Ed è in Inghilterra che si stanno concentrando le ambizioni dei maturandi italiani. Sempre di più scelgono di abbandonare gli atenei italiani e di provare in una università del Regno Unito (moltissime delle quali sono posizionate nei ranking tra le prime 100 al mondo) come rilevano i dati delll’Ucas, l’agenzia che si occupa della gestione delle domande di ammissione alle lauree di primo livello, gli “undergraduate degrees.
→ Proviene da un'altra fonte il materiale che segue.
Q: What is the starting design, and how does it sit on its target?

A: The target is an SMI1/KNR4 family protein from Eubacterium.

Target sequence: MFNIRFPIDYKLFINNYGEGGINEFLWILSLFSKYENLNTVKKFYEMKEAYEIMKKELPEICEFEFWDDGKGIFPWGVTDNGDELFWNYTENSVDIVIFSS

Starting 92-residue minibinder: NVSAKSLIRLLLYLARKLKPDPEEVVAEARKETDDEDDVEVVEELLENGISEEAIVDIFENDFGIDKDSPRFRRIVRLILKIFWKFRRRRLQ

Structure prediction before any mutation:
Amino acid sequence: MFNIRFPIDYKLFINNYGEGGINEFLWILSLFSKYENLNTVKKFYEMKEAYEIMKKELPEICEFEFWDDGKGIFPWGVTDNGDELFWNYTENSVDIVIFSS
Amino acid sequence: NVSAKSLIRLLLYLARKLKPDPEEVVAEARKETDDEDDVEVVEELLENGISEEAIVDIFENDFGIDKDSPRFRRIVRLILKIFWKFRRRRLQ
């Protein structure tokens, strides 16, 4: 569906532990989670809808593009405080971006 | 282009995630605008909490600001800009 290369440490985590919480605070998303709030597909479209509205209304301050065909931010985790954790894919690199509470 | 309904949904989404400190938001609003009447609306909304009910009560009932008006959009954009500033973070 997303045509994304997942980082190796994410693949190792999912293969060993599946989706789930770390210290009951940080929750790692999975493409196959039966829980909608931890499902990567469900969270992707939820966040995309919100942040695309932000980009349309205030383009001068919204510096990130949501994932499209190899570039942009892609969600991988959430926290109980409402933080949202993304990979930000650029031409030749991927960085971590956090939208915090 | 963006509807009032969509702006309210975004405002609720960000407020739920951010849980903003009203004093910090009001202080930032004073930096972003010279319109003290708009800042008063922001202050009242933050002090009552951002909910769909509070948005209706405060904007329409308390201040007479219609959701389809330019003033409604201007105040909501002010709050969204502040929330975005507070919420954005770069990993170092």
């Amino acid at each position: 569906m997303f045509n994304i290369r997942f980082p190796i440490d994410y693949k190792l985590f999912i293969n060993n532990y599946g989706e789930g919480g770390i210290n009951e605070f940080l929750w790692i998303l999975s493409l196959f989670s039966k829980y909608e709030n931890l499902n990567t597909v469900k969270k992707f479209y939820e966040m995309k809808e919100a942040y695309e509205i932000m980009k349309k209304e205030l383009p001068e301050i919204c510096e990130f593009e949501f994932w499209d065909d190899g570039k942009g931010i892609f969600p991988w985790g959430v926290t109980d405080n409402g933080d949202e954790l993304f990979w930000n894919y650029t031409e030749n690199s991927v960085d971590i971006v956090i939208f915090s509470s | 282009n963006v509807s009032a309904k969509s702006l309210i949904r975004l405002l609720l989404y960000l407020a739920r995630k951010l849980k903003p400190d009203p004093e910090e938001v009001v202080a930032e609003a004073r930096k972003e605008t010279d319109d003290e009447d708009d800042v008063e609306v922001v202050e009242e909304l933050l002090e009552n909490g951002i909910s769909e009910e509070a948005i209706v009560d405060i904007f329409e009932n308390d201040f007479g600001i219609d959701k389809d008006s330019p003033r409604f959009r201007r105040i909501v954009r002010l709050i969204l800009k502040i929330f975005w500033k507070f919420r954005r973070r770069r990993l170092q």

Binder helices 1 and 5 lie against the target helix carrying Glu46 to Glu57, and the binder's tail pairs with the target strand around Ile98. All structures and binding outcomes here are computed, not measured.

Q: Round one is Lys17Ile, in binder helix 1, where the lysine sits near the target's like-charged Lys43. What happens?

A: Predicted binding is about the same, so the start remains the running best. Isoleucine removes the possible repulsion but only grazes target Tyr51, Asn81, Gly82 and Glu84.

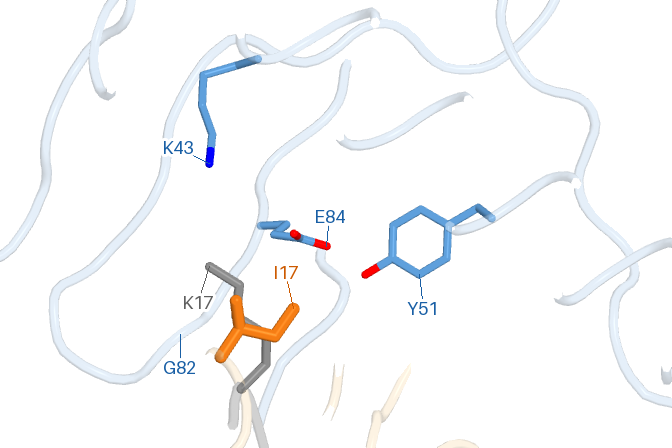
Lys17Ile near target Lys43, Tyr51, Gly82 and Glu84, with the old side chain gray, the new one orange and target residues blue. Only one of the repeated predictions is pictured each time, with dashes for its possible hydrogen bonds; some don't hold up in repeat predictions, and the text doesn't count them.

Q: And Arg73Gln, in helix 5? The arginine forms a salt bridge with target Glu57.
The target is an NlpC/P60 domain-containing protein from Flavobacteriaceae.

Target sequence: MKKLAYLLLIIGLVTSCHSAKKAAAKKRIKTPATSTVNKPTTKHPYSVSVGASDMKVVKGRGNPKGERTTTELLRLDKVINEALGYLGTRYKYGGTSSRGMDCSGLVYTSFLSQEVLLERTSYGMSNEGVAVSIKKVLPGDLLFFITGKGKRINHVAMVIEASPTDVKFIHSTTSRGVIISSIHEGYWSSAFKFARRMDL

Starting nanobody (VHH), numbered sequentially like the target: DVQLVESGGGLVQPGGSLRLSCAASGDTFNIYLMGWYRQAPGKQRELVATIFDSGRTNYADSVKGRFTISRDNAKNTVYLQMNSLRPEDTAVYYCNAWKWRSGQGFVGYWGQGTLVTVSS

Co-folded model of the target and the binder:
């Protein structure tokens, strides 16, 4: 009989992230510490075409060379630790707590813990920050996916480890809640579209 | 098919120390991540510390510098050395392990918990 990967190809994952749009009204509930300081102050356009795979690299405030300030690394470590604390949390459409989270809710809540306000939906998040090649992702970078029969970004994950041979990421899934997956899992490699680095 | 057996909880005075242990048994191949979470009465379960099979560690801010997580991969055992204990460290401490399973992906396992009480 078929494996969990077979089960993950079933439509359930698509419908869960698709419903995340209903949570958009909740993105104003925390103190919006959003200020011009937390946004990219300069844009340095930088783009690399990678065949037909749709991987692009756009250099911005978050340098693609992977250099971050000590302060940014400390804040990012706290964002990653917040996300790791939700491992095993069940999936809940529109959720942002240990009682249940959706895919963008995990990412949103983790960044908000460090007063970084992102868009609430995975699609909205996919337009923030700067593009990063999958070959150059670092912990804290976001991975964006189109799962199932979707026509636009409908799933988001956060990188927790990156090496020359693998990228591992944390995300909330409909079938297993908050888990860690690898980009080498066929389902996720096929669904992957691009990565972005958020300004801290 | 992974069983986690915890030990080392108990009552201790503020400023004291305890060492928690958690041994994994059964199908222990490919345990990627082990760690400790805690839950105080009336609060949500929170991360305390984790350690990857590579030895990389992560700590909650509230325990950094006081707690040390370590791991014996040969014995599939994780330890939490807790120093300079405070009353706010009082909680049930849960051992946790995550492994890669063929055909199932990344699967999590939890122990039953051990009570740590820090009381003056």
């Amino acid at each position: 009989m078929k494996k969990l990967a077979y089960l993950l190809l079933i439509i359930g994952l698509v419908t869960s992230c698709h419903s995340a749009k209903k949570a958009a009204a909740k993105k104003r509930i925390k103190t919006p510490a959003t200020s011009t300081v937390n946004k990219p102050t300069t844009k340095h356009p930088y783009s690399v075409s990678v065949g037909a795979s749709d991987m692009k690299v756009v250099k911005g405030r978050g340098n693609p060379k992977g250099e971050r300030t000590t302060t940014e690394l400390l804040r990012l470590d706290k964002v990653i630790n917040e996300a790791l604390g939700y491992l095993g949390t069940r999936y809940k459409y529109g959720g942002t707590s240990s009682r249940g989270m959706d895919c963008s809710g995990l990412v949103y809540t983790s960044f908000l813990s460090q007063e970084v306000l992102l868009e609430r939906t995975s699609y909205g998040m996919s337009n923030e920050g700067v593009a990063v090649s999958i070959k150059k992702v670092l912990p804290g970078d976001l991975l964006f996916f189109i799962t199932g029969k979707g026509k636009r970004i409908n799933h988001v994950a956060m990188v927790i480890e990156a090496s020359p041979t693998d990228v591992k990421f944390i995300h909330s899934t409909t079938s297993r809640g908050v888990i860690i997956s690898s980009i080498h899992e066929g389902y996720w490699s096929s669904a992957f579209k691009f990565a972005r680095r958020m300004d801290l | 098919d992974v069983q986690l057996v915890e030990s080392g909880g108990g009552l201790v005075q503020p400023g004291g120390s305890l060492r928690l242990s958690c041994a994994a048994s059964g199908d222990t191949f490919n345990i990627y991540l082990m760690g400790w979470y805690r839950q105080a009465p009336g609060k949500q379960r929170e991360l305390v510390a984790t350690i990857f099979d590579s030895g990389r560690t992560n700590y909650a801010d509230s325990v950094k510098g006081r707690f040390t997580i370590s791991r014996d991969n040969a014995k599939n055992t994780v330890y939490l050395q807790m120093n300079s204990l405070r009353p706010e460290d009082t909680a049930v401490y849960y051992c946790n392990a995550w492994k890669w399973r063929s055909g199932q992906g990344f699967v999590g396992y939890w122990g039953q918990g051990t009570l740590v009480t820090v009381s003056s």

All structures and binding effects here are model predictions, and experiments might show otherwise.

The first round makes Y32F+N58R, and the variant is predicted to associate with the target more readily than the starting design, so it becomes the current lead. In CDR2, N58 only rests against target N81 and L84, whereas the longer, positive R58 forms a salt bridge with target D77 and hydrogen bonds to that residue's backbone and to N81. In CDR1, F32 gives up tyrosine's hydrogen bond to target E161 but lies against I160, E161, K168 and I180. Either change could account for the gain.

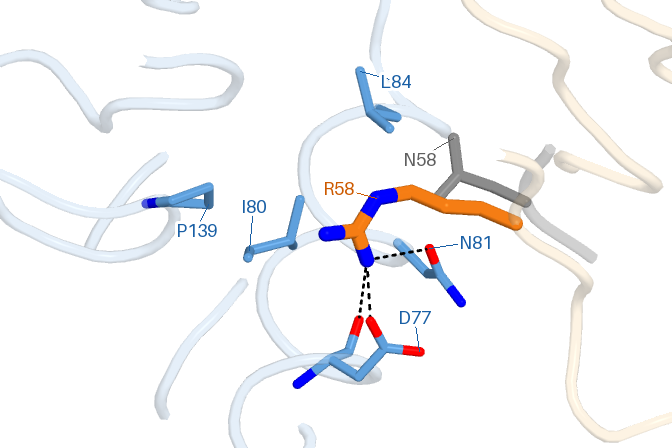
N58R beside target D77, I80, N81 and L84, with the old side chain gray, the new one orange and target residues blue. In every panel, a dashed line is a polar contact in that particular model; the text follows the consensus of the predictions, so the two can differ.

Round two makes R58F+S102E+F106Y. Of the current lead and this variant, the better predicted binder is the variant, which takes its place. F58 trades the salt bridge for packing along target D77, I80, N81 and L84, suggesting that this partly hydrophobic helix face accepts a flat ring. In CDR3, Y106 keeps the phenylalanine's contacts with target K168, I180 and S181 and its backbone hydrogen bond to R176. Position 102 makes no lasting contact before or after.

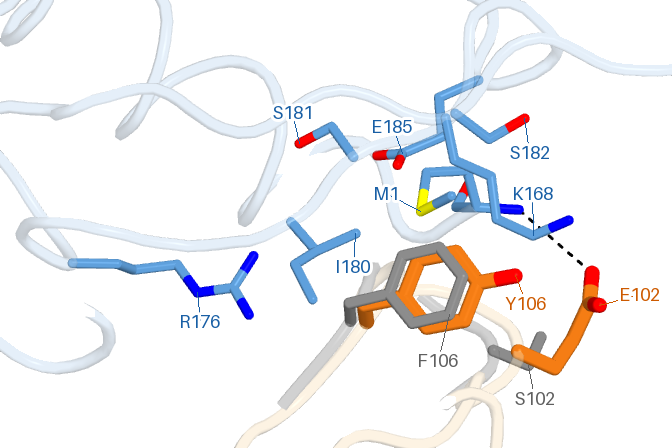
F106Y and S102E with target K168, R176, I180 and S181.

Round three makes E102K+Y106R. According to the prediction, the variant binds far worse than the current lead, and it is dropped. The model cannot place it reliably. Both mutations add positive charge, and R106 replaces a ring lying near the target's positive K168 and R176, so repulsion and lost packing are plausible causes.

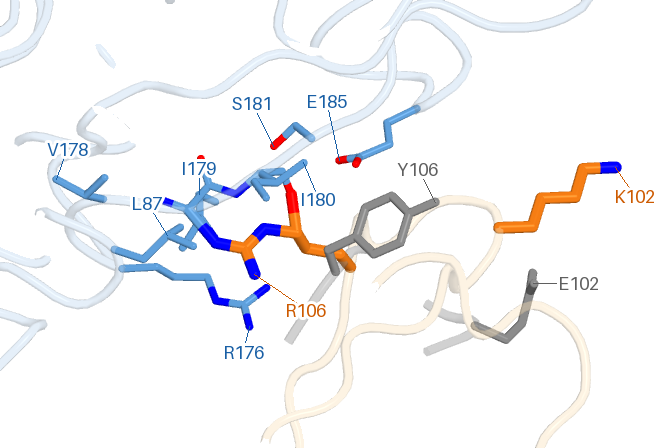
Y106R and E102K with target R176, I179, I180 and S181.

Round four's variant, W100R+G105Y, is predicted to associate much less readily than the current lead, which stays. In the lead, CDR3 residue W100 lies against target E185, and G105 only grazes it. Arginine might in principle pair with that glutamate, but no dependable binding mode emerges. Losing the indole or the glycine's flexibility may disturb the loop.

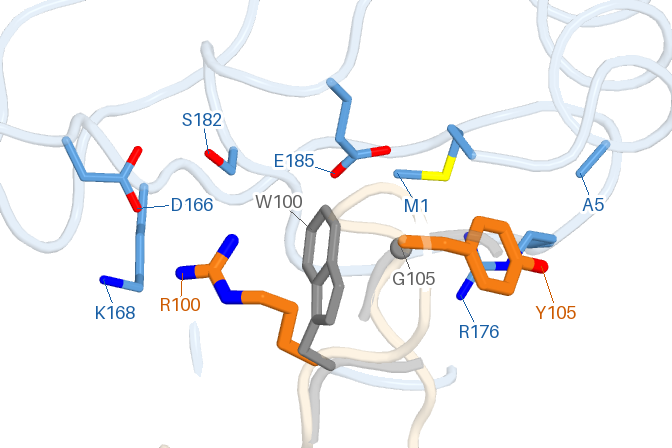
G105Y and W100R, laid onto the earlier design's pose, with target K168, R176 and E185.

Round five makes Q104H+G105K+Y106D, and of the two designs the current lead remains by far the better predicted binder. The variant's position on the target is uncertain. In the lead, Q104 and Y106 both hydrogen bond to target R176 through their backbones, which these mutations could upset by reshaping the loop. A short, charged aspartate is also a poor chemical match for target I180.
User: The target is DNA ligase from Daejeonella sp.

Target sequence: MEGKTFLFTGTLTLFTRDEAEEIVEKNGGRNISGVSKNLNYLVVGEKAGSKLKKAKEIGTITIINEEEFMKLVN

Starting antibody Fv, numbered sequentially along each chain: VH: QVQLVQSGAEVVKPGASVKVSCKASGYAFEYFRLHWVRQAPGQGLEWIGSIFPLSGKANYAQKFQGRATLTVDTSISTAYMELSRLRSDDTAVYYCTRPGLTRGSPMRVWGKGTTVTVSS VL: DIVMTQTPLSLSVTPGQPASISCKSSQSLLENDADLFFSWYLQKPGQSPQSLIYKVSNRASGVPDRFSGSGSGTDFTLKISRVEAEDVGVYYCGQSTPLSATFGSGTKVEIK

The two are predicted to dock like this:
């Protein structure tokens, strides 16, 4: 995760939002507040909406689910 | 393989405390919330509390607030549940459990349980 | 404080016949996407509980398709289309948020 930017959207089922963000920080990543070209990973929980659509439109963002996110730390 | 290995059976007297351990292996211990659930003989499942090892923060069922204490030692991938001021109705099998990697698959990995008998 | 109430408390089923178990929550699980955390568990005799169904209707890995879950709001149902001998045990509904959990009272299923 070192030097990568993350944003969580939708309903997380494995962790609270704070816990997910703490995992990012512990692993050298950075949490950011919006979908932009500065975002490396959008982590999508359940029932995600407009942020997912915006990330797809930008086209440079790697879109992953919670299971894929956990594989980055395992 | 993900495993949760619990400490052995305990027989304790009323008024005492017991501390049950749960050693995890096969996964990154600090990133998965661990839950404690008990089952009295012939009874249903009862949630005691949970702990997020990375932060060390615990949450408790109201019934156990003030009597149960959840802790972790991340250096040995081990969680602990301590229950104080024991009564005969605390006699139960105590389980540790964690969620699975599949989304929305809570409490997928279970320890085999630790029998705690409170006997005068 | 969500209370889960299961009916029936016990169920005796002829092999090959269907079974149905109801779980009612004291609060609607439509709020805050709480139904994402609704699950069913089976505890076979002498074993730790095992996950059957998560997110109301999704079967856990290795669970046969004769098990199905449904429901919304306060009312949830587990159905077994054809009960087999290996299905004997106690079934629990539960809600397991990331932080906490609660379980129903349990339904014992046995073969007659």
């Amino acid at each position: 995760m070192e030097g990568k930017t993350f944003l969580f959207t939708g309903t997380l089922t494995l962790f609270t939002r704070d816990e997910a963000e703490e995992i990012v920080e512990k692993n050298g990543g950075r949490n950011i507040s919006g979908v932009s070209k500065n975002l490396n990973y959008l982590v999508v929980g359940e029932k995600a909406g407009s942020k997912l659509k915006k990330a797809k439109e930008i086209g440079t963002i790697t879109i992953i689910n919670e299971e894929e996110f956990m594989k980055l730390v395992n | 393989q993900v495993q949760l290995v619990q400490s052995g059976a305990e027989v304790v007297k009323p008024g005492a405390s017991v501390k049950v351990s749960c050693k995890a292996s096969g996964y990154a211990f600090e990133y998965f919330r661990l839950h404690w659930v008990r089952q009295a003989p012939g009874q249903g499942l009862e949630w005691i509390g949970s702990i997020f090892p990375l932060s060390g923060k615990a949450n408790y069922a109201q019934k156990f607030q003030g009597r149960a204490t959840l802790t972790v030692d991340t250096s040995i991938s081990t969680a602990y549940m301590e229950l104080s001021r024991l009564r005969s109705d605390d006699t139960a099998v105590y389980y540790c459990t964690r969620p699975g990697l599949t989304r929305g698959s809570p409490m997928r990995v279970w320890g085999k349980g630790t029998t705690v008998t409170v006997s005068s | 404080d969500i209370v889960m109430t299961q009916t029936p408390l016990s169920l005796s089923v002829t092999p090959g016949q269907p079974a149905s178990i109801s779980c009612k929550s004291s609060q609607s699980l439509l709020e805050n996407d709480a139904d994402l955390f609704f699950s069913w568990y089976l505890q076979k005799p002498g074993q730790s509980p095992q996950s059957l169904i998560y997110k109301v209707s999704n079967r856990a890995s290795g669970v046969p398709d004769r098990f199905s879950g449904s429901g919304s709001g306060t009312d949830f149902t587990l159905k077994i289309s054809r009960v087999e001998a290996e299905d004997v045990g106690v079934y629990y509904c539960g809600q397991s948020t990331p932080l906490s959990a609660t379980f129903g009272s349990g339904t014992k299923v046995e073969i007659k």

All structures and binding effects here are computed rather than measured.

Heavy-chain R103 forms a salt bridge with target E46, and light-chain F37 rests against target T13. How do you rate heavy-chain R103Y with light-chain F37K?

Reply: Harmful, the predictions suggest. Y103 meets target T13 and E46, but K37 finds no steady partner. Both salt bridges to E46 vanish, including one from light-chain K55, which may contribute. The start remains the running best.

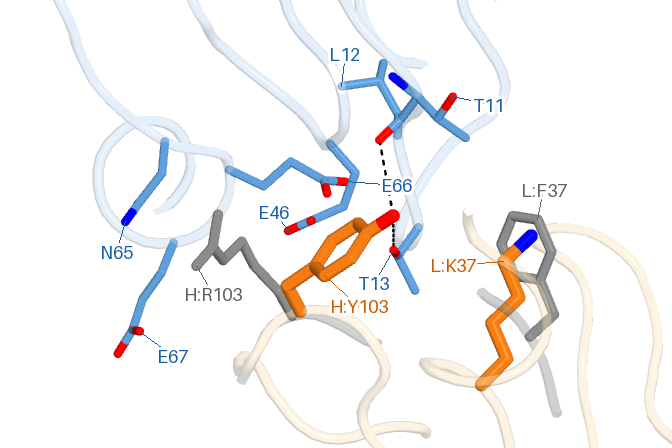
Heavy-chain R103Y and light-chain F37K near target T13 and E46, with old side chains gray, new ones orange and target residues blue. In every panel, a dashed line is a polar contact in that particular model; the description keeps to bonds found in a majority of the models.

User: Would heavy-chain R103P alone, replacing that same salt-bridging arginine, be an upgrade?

Ma non è così facile attraversare la manica ed entrare in un campus. Basta visitare i siti delle Università british per capirlo. Nel Russel Group, di cui fanno parte i più prestigiosi atenei, a uno studente italiano non viene chiesto meno di 90. A Bristol, per esempio, per Economia chiedono 95 e specificano che in matematica e altre materie può essere chiesta la votazione di 10 o 9 (per matematica). Ma questi punteggi sono rari nelle pagelle italiane. Un problema culturale, come denuncia Beatrice Cito Filomarino, consulente dell’educazione, una figura sempre più presente nelle scelte scolastiche. Sono esperti che aiutano i ragazzi a costruirsi curricula adatti alla strada che vogliono intraprendere: Li supportano nella scelta e nelle application alle Università, e spesso organizzano per loro esperienze di lavoro estive, che contano molto per essere presi in considerazione dalle migliori università del mondo. «Lo studio è il dovere per eccellenza di noi ragazzi, ma se non ci danno le carte per andare avanti, come diavolo si aspettano che facciamo?», chiede Rosa Maria.«Più che un sogno, l’Inghilterra è una necessità.Renzi ci ha pregato di rimanere in Italia per farle un paese più bello….?». Prima ci dicono che siamo bamboccioni, che vogliamo restare a casa, poi che non ce ne dobbiamo andare…». Rosa Maria non lo dice ma il sottotitolo è chiaro: «fate pace con il cervello». Una questione di prospettive future di lavoro ma non solo. Visto che le università inglesi hanno molte agevolazioni dedicate agli studenti europei. Concedono l’accesso al «loan», ossia al prestito d’onore. per cui i ragazzi non pagano le tasse scolastiche (sulle 9mila sterline l’anno) ma rimborseranno il debito solo una volta che inizieranno ad avere uno stipendio superiore alle 21mila sterline, E la rata sarà del 9 per cento sulla differenza tra la busta paga e 21mila sterline, considerate la soglia di sussistenza.Con un tasso di interesse poco più alto di quello di inflazione. E con la certezza che dopo 30 anni il debito sarà comunque estinto. Garantito anche l’alloggio che può costare dalle 2mila alle 3mila sterline all’anno. Per non parlare della Scozia dove per un italiano studiare è gratis.